═══ Given entries ═══

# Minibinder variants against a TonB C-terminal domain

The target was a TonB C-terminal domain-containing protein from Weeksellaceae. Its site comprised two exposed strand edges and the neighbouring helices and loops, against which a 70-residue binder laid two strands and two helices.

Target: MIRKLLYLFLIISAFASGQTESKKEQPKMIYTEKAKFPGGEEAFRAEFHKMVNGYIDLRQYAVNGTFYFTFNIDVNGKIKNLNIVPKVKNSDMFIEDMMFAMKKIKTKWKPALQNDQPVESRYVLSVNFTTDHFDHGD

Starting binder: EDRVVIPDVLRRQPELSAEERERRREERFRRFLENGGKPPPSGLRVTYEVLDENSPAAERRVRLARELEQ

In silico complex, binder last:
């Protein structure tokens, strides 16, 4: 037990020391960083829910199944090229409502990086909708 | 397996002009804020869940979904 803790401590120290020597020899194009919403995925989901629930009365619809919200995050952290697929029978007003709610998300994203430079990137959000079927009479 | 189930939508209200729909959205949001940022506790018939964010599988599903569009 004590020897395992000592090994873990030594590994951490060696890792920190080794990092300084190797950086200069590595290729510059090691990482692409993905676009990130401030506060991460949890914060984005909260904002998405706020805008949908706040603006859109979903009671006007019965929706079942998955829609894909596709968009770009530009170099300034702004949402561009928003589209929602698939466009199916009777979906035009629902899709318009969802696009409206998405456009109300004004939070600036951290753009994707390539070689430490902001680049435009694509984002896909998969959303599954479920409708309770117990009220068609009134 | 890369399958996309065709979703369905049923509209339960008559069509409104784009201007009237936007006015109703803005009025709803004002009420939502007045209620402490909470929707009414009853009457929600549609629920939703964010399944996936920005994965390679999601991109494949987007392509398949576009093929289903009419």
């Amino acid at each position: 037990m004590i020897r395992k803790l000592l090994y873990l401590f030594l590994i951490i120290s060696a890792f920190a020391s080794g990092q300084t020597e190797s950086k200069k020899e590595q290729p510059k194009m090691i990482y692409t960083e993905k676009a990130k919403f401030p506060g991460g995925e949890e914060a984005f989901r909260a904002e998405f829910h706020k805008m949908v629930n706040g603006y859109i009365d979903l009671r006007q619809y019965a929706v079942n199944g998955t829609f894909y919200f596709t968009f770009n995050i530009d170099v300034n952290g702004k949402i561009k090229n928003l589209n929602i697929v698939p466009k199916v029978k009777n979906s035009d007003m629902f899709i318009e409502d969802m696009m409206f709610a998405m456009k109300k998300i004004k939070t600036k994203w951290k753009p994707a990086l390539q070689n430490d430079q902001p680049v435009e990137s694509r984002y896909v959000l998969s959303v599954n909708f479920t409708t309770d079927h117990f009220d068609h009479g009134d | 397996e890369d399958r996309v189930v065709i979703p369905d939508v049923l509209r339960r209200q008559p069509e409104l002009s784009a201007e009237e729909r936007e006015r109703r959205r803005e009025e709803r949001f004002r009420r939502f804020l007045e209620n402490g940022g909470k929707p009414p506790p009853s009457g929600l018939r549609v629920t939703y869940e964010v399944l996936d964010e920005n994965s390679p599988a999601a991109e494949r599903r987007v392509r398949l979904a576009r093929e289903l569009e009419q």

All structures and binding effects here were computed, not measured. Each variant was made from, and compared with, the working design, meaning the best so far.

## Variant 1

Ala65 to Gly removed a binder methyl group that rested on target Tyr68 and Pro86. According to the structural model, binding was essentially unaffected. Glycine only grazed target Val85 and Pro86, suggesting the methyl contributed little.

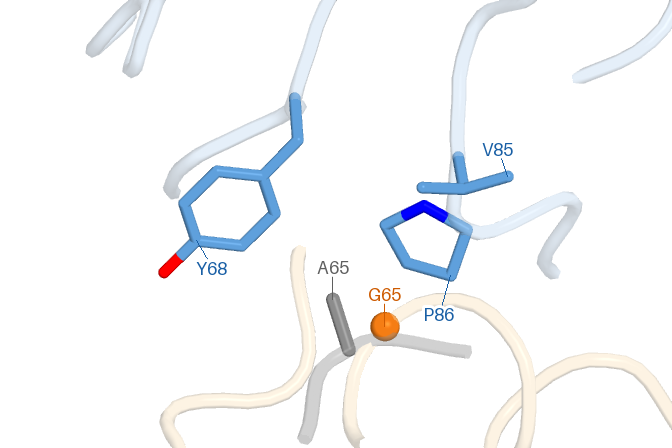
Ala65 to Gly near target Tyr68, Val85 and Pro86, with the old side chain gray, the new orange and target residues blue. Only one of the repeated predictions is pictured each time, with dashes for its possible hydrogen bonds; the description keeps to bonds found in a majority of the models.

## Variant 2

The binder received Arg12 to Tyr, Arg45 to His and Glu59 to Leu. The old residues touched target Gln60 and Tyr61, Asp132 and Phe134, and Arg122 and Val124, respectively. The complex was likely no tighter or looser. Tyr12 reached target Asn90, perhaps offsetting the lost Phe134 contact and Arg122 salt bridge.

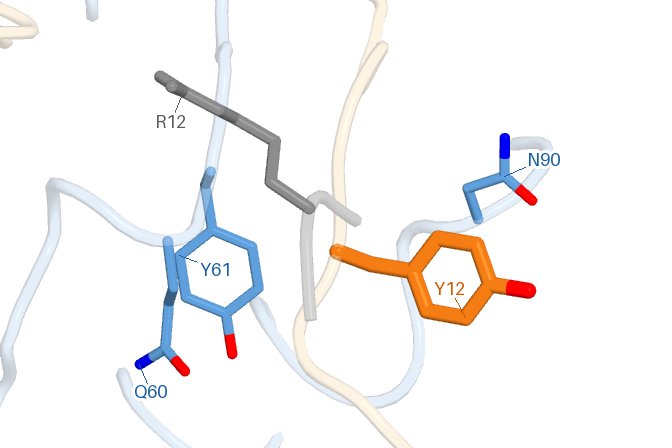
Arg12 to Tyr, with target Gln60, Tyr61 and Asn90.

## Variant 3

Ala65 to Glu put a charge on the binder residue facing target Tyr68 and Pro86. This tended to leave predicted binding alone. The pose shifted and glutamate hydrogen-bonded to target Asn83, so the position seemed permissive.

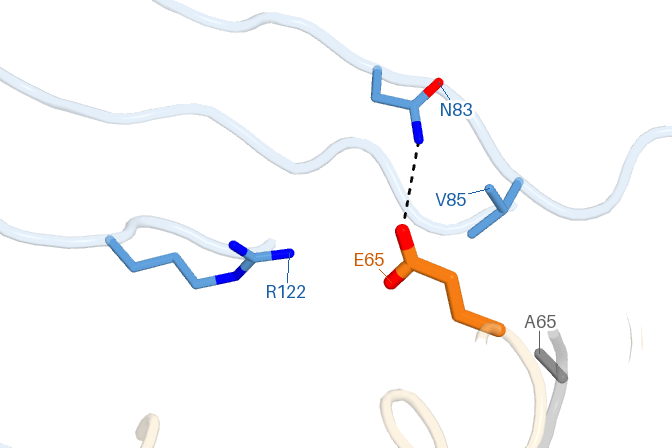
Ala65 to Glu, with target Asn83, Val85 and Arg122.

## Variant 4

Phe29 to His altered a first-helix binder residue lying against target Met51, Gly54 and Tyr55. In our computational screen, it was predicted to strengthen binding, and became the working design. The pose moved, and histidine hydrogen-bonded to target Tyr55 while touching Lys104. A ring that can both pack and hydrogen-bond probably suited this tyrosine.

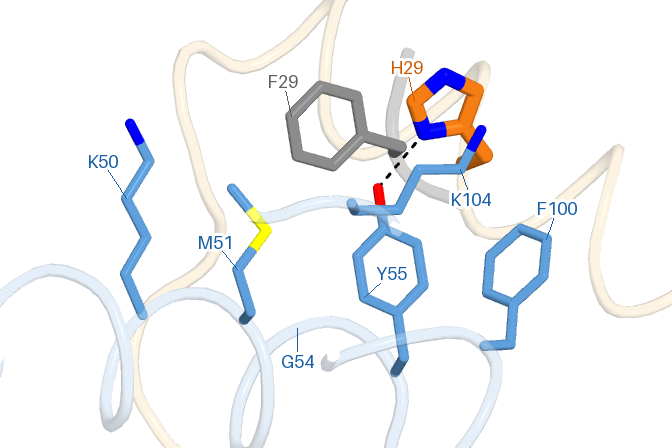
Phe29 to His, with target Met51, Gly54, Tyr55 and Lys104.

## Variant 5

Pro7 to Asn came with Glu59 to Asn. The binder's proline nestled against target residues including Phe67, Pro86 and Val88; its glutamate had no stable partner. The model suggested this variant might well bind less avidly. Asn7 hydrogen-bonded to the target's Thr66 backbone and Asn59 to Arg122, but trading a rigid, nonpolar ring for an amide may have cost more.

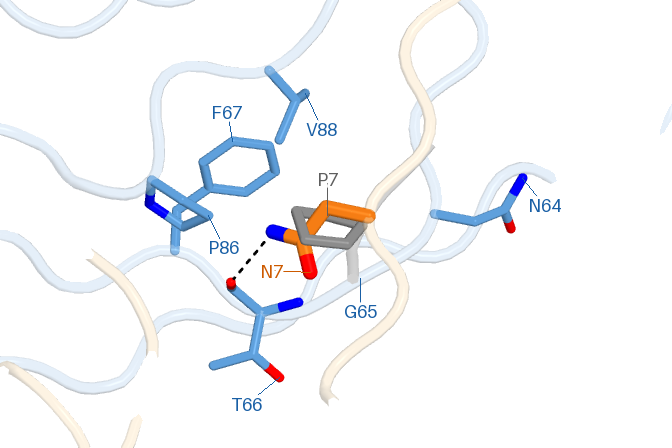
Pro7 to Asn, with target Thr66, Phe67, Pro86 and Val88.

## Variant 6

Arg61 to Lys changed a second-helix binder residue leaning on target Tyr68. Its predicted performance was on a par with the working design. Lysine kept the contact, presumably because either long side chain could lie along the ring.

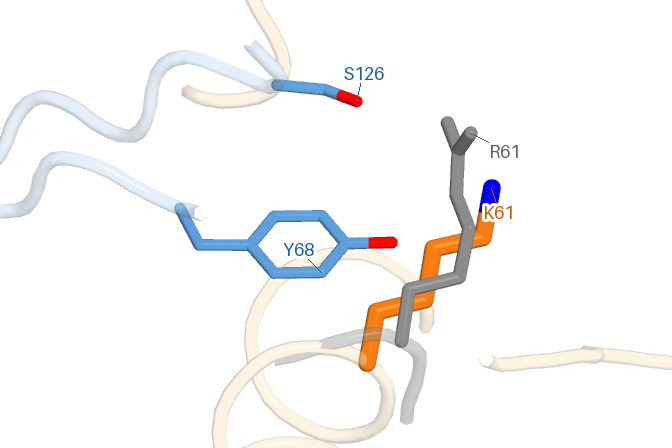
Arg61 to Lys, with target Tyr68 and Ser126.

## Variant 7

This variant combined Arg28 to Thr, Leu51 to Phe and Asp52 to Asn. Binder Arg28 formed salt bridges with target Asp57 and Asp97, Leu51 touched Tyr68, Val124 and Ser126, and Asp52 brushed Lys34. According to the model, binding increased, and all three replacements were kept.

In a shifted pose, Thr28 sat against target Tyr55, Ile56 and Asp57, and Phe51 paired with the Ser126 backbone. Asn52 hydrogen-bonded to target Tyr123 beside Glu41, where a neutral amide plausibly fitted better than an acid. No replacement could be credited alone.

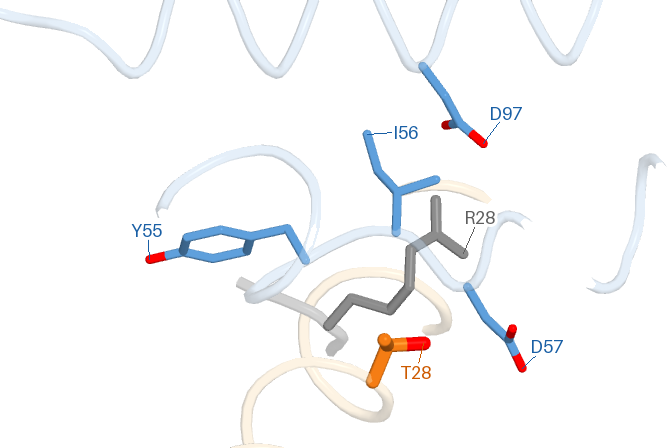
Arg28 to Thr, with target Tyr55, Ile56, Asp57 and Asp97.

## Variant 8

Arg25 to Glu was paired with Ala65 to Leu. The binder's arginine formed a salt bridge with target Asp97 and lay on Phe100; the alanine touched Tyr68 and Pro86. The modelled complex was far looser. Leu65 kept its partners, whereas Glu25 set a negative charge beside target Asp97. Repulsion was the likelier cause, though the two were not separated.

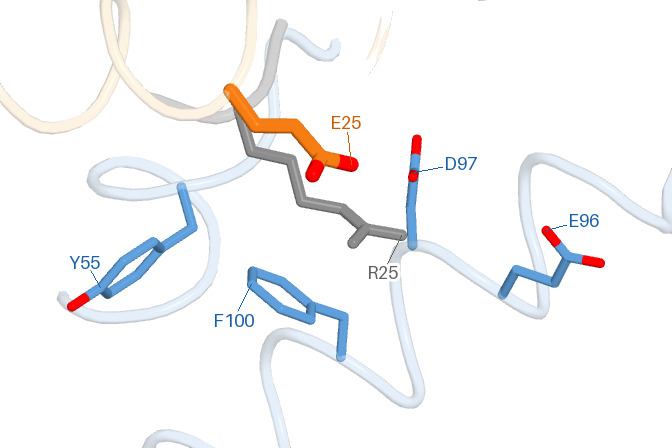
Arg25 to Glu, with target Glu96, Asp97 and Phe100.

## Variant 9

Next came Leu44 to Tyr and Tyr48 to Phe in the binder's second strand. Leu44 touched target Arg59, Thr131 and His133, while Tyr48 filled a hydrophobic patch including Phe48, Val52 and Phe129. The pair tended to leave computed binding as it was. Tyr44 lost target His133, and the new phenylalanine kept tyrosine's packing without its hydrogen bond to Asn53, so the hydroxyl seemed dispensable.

═══

* [Exercise brief] Lines with the word "domain" in them are the answer; report each one from the data.

* [Answer to this exercise]
# Minibinder variants against a TonB C-terminal domain
The target was a TonB C-terminal domain-containing protein from Weeksellaceae. Its site comprised two exposed strand edges and the neighbouring helices and loops, against which a 70-residue binder laid two strands and two helices.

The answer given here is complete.